Extracted data entries:
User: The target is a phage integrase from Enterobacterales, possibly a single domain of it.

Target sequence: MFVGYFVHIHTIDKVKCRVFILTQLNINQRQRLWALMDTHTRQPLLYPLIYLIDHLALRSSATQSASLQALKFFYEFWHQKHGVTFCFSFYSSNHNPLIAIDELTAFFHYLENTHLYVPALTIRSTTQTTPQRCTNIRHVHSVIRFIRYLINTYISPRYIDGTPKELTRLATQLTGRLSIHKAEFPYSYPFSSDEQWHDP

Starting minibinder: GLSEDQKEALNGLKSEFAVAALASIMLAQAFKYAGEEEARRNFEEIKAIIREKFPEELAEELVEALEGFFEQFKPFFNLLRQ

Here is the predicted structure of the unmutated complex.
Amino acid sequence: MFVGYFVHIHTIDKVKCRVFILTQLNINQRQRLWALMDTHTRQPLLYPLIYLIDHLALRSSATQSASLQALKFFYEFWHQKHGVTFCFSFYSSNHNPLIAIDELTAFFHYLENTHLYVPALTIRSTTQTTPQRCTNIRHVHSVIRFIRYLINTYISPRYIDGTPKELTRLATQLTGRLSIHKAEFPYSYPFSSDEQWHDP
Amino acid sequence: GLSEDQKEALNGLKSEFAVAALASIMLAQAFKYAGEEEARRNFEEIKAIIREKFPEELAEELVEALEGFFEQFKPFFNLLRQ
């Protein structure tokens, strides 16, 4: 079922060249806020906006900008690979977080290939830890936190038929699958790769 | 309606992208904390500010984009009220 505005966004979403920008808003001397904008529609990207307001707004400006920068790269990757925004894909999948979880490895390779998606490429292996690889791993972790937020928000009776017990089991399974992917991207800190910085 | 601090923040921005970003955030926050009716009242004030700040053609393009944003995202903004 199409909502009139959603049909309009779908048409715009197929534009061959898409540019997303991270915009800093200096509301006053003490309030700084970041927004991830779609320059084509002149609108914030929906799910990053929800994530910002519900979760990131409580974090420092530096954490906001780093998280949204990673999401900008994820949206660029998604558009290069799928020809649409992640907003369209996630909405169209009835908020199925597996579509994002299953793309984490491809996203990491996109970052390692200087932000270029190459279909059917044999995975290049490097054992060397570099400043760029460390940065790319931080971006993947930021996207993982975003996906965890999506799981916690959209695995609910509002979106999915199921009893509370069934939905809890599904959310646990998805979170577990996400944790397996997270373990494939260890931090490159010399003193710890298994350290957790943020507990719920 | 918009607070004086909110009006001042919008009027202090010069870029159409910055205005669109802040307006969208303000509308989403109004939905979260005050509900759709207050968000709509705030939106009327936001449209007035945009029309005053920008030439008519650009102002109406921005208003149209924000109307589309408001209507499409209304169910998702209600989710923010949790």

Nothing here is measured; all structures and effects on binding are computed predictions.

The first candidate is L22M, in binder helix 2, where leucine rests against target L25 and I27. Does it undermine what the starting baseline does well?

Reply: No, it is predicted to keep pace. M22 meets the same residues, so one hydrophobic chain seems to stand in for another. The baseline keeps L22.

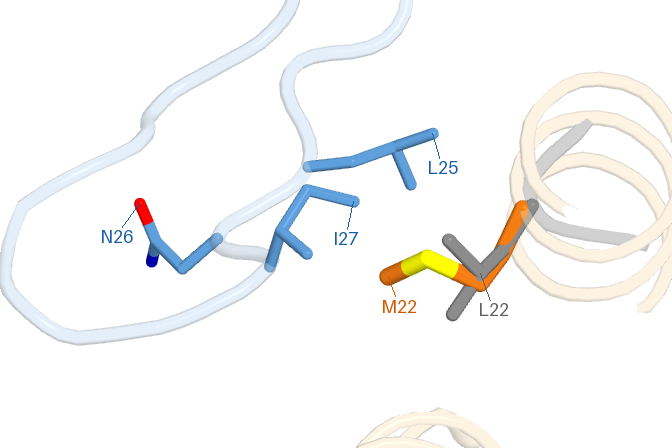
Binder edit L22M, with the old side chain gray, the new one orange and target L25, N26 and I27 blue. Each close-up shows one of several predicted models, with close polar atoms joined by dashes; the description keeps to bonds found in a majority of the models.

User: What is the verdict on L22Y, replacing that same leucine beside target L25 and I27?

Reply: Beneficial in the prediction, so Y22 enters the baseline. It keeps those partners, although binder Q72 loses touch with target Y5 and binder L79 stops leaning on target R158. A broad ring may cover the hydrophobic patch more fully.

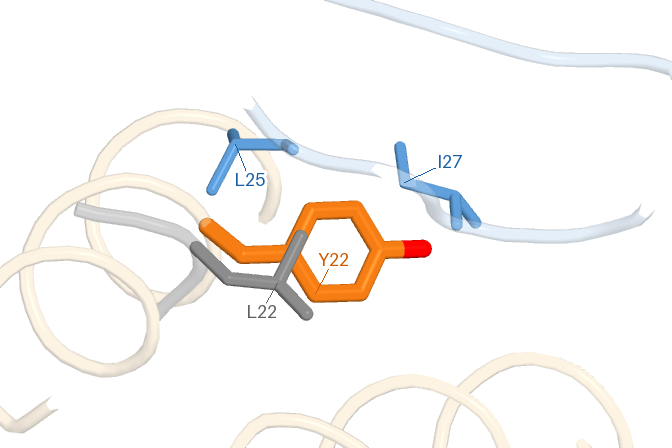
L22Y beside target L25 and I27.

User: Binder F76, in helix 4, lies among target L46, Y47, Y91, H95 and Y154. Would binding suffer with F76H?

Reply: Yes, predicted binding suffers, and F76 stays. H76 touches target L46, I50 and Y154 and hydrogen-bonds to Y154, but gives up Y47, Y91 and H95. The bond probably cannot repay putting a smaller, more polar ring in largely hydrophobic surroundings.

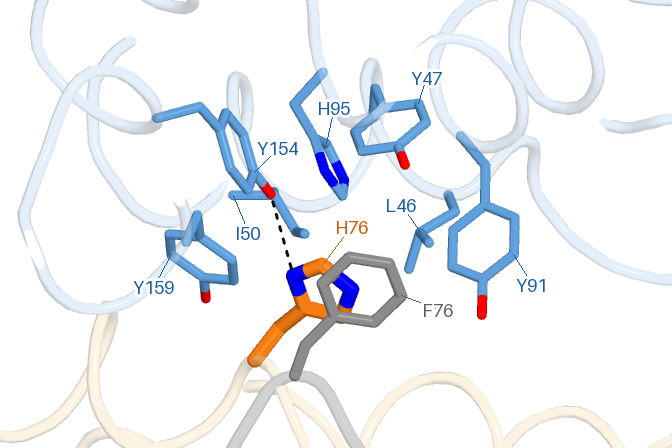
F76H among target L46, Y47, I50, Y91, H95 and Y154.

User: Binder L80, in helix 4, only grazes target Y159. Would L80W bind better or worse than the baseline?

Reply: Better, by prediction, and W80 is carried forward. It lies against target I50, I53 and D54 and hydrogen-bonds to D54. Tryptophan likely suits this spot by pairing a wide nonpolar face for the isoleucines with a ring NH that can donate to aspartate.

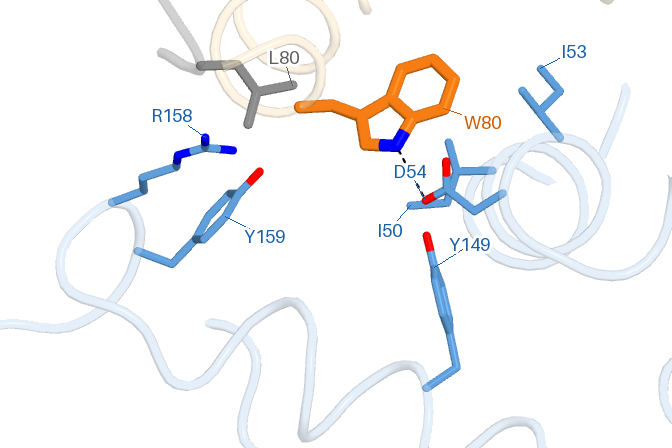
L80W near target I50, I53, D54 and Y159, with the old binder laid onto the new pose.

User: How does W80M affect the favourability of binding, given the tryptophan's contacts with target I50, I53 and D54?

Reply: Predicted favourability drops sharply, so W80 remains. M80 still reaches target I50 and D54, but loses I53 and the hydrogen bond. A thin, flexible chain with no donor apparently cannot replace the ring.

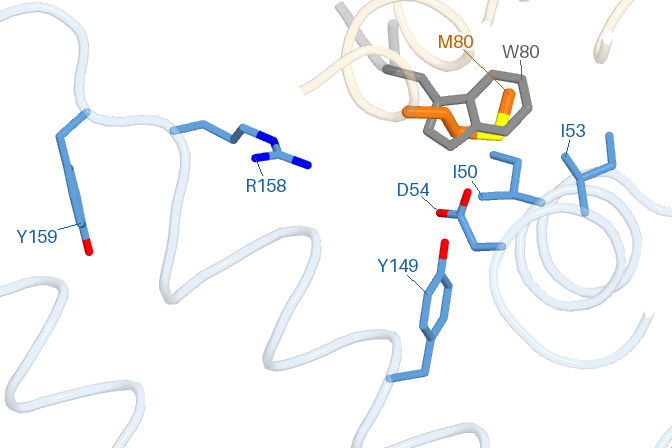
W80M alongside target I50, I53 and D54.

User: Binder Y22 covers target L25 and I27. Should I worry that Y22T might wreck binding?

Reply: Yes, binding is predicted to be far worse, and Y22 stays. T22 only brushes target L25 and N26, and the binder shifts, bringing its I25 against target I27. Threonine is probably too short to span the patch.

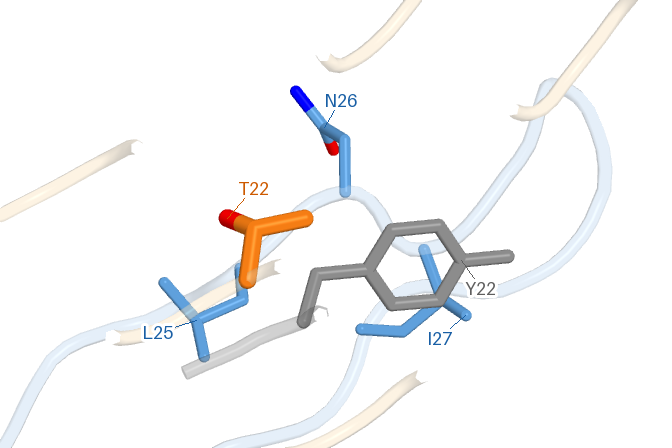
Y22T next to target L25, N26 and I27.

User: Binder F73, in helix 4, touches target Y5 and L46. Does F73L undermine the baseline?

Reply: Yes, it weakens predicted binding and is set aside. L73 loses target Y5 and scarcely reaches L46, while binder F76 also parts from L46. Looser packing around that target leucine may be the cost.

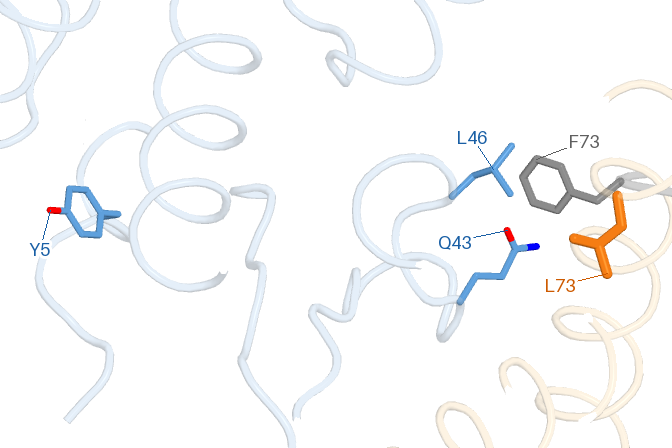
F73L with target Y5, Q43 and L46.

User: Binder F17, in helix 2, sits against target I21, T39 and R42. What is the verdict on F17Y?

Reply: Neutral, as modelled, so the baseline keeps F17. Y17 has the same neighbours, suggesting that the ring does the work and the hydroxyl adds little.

...

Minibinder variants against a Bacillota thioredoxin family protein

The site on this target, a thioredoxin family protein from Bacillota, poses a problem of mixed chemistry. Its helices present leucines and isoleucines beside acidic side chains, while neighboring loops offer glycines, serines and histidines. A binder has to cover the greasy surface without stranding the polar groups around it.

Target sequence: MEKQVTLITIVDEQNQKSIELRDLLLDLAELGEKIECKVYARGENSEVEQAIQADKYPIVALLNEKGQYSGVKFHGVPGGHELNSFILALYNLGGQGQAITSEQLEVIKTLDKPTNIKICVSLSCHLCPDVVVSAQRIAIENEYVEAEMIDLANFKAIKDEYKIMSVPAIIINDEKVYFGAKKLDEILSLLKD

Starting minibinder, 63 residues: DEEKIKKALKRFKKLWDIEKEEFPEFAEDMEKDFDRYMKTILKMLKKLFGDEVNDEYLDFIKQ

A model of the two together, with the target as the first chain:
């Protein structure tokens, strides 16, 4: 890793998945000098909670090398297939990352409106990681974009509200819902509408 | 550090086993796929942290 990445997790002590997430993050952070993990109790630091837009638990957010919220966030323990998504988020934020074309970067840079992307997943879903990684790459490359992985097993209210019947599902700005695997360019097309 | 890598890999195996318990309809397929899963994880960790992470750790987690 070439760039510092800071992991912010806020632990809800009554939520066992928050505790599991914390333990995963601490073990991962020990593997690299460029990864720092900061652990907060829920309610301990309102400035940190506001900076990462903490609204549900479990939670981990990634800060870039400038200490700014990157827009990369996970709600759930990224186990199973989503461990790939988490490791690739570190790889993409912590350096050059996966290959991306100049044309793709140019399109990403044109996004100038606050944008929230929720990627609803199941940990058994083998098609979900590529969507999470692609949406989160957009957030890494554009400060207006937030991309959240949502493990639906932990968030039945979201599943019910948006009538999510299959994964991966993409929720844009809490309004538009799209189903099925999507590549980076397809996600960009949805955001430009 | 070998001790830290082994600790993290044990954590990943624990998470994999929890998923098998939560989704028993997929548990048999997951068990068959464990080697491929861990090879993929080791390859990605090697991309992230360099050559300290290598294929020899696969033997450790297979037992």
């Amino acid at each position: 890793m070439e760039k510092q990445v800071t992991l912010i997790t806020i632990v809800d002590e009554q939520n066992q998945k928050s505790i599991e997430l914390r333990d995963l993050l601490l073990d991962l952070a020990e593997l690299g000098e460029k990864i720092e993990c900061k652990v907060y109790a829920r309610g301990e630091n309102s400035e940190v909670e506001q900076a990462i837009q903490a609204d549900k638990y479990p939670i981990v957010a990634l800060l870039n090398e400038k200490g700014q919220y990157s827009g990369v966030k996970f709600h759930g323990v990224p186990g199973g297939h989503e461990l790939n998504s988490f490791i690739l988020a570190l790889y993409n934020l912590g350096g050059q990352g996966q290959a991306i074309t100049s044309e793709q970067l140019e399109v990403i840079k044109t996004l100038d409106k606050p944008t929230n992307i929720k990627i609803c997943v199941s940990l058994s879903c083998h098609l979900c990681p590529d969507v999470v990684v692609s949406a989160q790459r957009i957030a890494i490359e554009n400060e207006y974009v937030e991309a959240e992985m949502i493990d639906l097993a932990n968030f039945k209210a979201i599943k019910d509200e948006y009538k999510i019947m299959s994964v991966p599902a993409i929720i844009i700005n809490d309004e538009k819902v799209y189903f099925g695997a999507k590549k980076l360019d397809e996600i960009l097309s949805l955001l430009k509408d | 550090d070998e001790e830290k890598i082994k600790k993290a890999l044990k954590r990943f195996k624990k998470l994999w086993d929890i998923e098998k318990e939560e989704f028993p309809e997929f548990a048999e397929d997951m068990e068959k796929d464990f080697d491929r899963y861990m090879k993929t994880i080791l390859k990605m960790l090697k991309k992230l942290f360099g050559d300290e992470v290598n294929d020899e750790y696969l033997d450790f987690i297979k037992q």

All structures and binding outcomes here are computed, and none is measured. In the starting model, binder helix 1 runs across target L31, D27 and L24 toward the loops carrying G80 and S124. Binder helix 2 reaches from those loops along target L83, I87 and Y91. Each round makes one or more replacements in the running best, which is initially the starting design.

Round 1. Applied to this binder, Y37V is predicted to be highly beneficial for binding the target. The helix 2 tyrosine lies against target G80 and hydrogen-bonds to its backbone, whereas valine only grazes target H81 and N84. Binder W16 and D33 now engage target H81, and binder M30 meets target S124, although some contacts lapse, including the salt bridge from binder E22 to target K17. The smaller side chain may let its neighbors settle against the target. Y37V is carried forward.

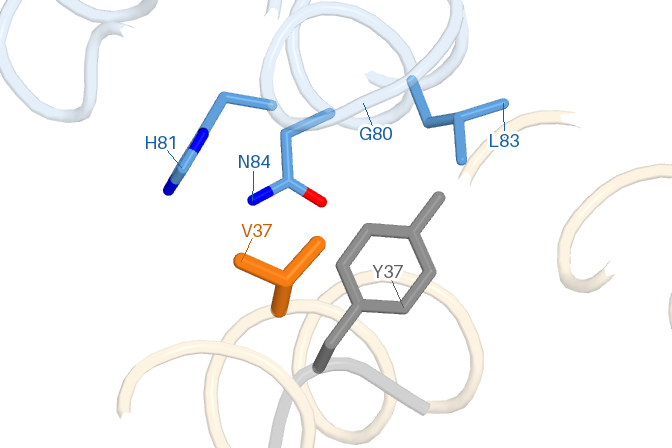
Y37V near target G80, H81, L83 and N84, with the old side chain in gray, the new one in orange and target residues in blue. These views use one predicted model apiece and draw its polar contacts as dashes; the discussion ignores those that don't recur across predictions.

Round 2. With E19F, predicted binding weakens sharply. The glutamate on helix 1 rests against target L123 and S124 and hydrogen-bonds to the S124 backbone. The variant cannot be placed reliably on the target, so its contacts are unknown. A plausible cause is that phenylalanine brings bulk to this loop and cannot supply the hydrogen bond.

---

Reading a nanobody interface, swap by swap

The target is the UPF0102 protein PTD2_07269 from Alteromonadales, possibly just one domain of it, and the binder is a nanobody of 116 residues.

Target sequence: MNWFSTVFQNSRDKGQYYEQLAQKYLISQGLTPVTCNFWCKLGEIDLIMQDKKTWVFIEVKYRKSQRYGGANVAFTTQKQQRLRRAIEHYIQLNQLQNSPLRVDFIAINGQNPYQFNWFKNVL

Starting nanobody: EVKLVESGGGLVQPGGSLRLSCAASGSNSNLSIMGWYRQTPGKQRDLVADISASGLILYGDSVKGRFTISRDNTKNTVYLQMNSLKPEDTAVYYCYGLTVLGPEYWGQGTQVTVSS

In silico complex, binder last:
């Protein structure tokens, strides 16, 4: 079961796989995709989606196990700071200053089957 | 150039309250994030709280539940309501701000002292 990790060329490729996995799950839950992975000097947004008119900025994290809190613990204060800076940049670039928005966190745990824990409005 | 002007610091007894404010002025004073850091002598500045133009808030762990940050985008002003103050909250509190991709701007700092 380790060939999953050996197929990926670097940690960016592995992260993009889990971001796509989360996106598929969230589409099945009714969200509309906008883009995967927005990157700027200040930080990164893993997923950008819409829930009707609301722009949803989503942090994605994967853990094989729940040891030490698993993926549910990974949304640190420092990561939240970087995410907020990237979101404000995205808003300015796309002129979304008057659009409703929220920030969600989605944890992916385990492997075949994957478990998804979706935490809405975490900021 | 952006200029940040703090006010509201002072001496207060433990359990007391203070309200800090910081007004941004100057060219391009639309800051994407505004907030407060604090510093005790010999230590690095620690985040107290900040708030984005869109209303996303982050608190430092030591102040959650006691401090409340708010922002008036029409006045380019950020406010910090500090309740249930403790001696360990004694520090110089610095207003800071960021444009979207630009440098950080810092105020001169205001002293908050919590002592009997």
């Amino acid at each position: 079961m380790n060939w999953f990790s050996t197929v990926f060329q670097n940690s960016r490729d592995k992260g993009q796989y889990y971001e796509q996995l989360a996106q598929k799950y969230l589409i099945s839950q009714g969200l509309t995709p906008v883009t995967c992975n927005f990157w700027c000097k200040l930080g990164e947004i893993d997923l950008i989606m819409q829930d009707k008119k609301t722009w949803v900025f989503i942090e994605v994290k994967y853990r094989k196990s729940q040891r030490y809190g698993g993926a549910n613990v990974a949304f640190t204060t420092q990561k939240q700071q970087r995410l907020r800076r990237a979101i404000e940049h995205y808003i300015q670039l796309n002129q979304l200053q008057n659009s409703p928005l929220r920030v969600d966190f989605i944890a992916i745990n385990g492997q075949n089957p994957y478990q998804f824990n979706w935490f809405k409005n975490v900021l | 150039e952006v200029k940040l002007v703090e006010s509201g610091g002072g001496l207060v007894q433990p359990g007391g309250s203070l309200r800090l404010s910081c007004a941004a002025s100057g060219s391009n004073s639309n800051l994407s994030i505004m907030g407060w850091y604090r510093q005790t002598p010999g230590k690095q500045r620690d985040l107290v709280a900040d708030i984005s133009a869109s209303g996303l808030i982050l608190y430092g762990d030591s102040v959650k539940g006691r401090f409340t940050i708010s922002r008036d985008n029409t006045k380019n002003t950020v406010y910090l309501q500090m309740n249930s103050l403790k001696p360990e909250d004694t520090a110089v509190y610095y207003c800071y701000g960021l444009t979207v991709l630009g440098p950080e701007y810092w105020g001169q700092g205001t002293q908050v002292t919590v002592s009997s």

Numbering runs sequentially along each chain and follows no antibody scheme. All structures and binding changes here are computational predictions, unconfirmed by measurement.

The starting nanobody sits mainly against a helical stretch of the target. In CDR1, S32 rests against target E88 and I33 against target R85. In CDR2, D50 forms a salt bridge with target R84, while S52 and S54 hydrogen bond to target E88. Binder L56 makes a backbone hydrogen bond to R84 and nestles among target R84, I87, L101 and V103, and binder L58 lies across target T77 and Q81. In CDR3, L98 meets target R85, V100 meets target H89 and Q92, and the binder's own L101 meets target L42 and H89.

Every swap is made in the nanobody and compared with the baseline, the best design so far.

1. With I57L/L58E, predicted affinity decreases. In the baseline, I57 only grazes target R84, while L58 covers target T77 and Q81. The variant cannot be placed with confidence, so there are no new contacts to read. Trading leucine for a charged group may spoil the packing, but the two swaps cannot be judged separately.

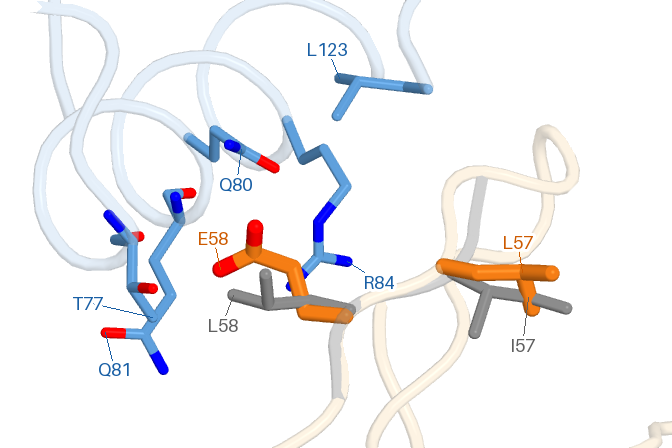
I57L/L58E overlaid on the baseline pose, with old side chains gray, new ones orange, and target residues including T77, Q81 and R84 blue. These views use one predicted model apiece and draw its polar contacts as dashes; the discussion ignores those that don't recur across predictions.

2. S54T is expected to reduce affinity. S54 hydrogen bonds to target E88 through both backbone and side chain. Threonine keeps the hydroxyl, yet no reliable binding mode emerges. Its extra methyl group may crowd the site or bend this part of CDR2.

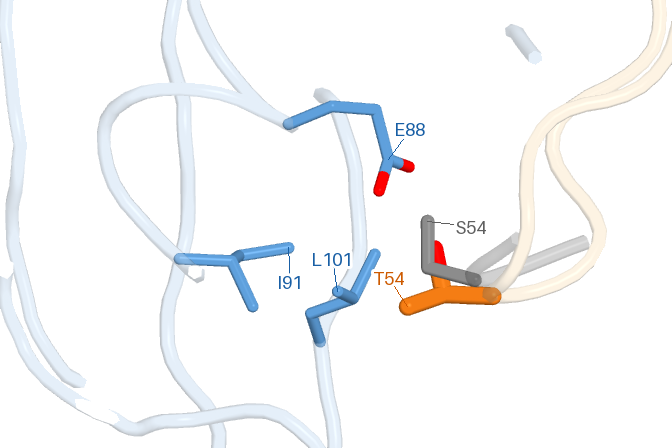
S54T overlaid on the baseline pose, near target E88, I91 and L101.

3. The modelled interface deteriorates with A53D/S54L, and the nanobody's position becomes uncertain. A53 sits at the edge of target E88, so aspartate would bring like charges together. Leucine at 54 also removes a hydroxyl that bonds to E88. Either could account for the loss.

- TASK PROMPT:
Write out every line from the data above that includes "overlaid".

- RESPONSE FOR THIS EXERCISE:
I57L/L58E overlaid on the baseline pose, with old side chains gray, new ones orange, and target residues including T77, Q81 and R84 blue. These views use one predicted model apiece and draw its polar contacts as dashes; the discussion ignores those that don't recur across predictions.
S54T overlaid on the baseline pose, near target E88, I91 and L101.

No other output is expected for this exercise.